* Your objective: From the first line of the material through the line containing "The target is", restate everything word for word and nothing more.

* Data extract:

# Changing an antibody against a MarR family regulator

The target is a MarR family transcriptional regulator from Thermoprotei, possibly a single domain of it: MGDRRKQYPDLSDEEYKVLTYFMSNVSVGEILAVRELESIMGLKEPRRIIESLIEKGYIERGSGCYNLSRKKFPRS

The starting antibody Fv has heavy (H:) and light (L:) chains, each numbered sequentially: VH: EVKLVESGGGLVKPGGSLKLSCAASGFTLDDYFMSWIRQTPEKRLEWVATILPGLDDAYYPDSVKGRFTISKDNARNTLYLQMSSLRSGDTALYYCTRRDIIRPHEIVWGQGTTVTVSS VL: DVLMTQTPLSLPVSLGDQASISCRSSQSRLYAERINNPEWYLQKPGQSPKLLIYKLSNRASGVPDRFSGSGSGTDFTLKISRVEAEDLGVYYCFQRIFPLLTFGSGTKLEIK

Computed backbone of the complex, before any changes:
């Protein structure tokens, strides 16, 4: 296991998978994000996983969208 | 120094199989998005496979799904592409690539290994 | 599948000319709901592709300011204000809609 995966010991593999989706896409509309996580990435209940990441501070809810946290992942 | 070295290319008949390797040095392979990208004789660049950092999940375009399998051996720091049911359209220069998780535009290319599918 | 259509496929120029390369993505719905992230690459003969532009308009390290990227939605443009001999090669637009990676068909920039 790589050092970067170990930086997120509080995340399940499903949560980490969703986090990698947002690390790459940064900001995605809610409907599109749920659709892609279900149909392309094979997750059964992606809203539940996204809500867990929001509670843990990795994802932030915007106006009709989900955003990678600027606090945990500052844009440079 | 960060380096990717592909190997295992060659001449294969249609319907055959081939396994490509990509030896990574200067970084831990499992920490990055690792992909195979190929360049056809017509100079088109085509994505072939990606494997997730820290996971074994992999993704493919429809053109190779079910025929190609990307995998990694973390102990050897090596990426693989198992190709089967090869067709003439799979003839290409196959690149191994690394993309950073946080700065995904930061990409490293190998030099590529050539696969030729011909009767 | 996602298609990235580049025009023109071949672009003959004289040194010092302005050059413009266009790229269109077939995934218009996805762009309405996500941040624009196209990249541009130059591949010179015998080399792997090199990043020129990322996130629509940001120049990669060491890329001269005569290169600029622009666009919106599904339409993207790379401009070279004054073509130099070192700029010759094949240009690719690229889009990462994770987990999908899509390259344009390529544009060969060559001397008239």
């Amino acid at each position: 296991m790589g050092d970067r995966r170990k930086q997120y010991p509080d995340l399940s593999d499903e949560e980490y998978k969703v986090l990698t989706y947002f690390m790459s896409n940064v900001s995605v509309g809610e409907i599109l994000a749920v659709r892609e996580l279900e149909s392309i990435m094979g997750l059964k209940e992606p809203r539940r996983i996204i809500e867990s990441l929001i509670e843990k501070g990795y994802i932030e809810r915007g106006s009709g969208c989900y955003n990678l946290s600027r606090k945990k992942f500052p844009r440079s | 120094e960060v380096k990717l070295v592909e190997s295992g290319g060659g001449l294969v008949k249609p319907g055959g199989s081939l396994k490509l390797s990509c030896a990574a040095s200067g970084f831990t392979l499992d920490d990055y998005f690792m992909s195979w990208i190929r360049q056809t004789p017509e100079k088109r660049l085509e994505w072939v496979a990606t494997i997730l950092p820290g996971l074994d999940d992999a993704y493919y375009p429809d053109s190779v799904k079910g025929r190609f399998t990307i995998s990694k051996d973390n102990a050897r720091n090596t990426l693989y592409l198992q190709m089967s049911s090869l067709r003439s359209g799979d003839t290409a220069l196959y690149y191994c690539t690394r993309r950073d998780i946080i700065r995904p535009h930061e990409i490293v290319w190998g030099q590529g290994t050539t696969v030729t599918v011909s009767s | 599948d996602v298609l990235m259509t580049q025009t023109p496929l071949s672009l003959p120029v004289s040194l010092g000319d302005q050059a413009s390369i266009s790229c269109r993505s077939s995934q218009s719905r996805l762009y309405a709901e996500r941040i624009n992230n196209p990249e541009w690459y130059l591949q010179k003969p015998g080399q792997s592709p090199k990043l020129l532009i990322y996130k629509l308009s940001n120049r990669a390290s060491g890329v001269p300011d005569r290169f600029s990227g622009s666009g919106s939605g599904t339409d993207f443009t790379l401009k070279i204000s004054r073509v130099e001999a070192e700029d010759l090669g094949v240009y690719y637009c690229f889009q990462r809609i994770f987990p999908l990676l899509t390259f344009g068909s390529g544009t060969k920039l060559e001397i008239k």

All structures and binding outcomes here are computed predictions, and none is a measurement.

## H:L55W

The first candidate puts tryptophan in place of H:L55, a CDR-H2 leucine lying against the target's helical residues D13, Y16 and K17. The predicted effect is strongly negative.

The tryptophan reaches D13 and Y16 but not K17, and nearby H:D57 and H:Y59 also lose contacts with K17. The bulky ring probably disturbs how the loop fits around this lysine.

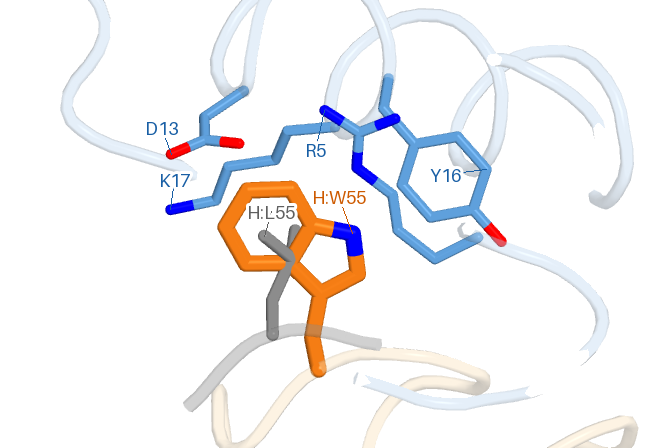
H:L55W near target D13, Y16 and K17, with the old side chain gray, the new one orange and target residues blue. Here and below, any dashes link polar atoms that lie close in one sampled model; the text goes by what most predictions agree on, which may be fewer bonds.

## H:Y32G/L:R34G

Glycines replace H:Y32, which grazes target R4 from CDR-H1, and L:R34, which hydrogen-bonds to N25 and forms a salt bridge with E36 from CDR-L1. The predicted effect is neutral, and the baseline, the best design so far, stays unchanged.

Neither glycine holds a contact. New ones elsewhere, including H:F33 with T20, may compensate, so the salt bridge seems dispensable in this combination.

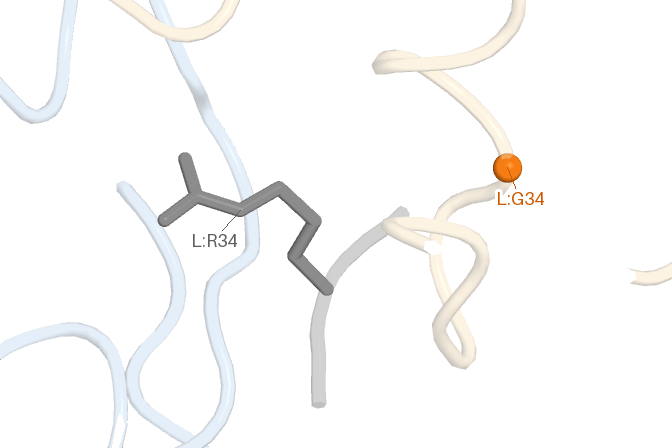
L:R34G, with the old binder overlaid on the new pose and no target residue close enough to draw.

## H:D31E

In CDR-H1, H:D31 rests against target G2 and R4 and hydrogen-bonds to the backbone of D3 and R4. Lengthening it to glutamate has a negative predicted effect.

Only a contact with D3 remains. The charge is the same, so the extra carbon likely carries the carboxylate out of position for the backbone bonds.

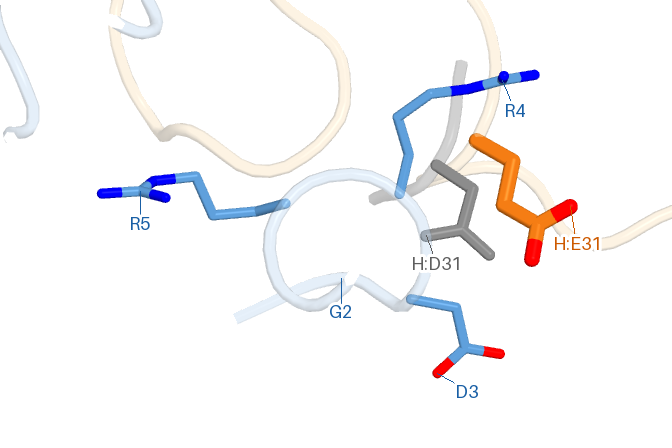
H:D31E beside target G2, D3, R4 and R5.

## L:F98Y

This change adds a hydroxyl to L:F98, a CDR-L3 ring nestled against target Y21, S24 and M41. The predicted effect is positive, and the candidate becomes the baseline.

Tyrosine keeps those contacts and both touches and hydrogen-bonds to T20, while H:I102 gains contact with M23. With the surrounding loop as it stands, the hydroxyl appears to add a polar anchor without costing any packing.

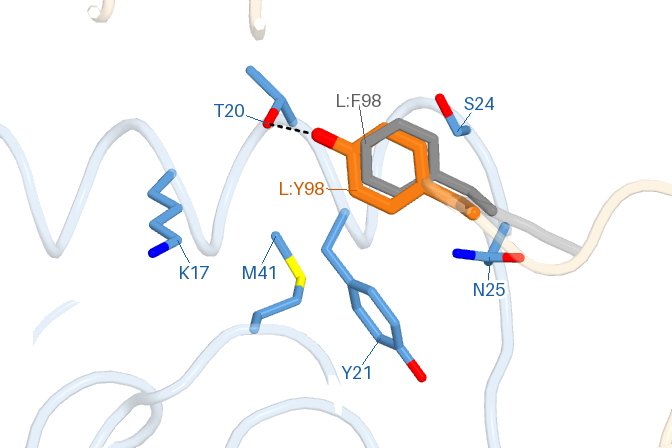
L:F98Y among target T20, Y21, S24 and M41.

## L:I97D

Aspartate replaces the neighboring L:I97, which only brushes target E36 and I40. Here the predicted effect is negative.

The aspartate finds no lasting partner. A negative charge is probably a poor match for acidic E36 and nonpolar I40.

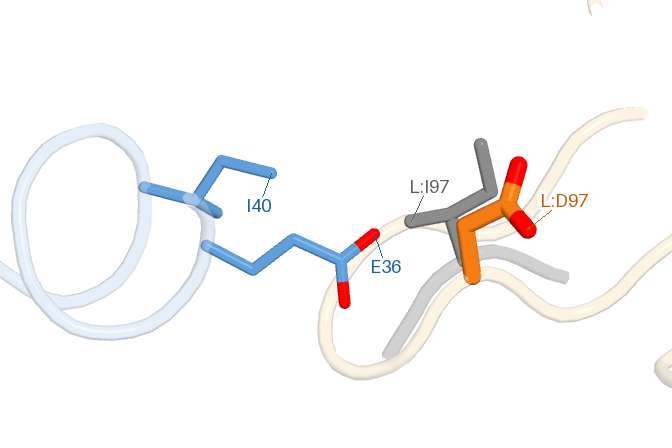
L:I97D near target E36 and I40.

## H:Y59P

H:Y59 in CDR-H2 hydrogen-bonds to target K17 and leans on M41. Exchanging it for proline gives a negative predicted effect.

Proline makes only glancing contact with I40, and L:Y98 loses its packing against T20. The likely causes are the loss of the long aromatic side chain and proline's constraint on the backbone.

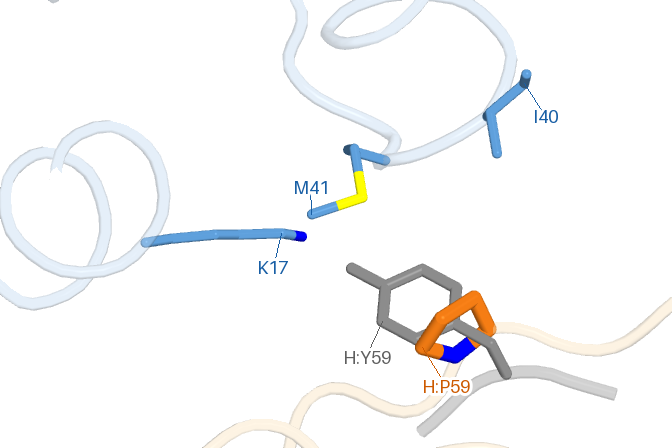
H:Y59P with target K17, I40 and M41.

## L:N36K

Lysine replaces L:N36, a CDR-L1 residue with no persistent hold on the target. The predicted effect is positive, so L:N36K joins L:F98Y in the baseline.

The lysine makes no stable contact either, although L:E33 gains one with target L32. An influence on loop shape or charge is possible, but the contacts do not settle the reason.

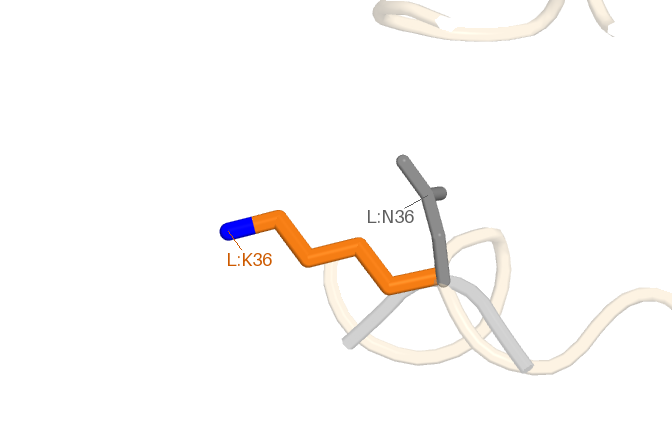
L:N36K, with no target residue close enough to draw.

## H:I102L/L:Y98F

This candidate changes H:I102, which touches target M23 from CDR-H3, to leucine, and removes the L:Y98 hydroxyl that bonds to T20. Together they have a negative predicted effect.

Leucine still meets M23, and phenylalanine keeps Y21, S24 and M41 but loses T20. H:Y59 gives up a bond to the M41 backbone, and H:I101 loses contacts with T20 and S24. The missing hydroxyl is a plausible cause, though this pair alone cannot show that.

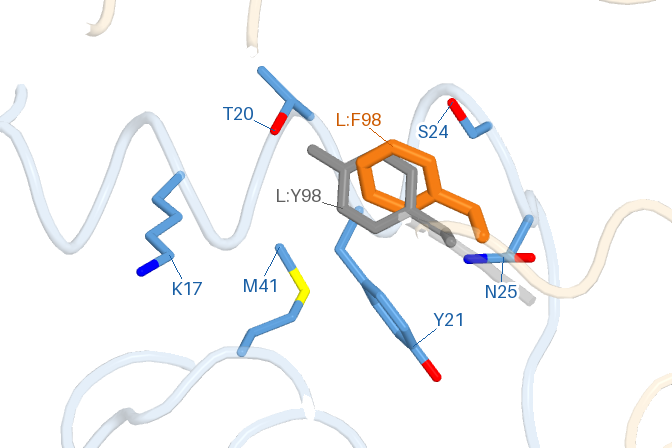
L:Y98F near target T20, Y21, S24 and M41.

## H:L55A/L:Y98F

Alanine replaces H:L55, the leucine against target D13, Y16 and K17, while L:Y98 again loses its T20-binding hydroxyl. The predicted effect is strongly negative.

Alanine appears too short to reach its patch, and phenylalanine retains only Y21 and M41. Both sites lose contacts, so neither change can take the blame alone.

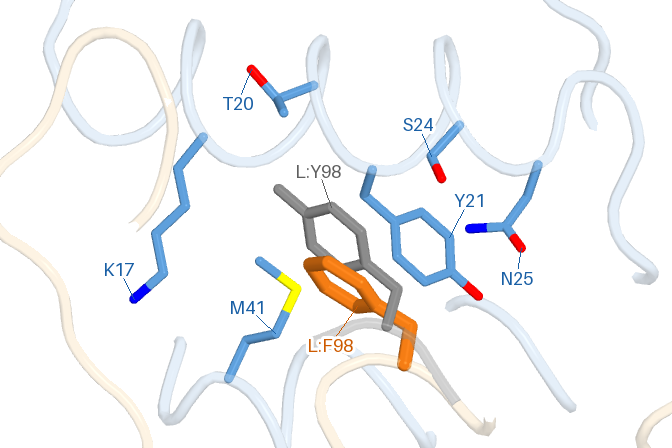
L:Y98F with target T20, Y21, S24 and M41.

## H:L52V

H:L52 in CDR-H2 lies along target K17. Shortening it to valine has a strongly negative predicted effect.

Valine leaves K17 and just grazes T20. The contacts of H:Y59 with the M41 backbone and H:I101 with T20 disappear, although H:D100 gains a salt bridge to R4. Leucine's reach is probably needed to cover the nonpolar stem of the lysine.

* Problem solution:
# Changing an antibody against a MarR family regulator

The target is a MarR family transcriptional regulator from Thermoprotei, possibly a single domain of it: MGDRRKQYPDLSDEEYKVLTYFMSNVSVGEILAVRELESIMGLKEPRRIIESLIEKGYIERGSGCYNLSRKKFPRS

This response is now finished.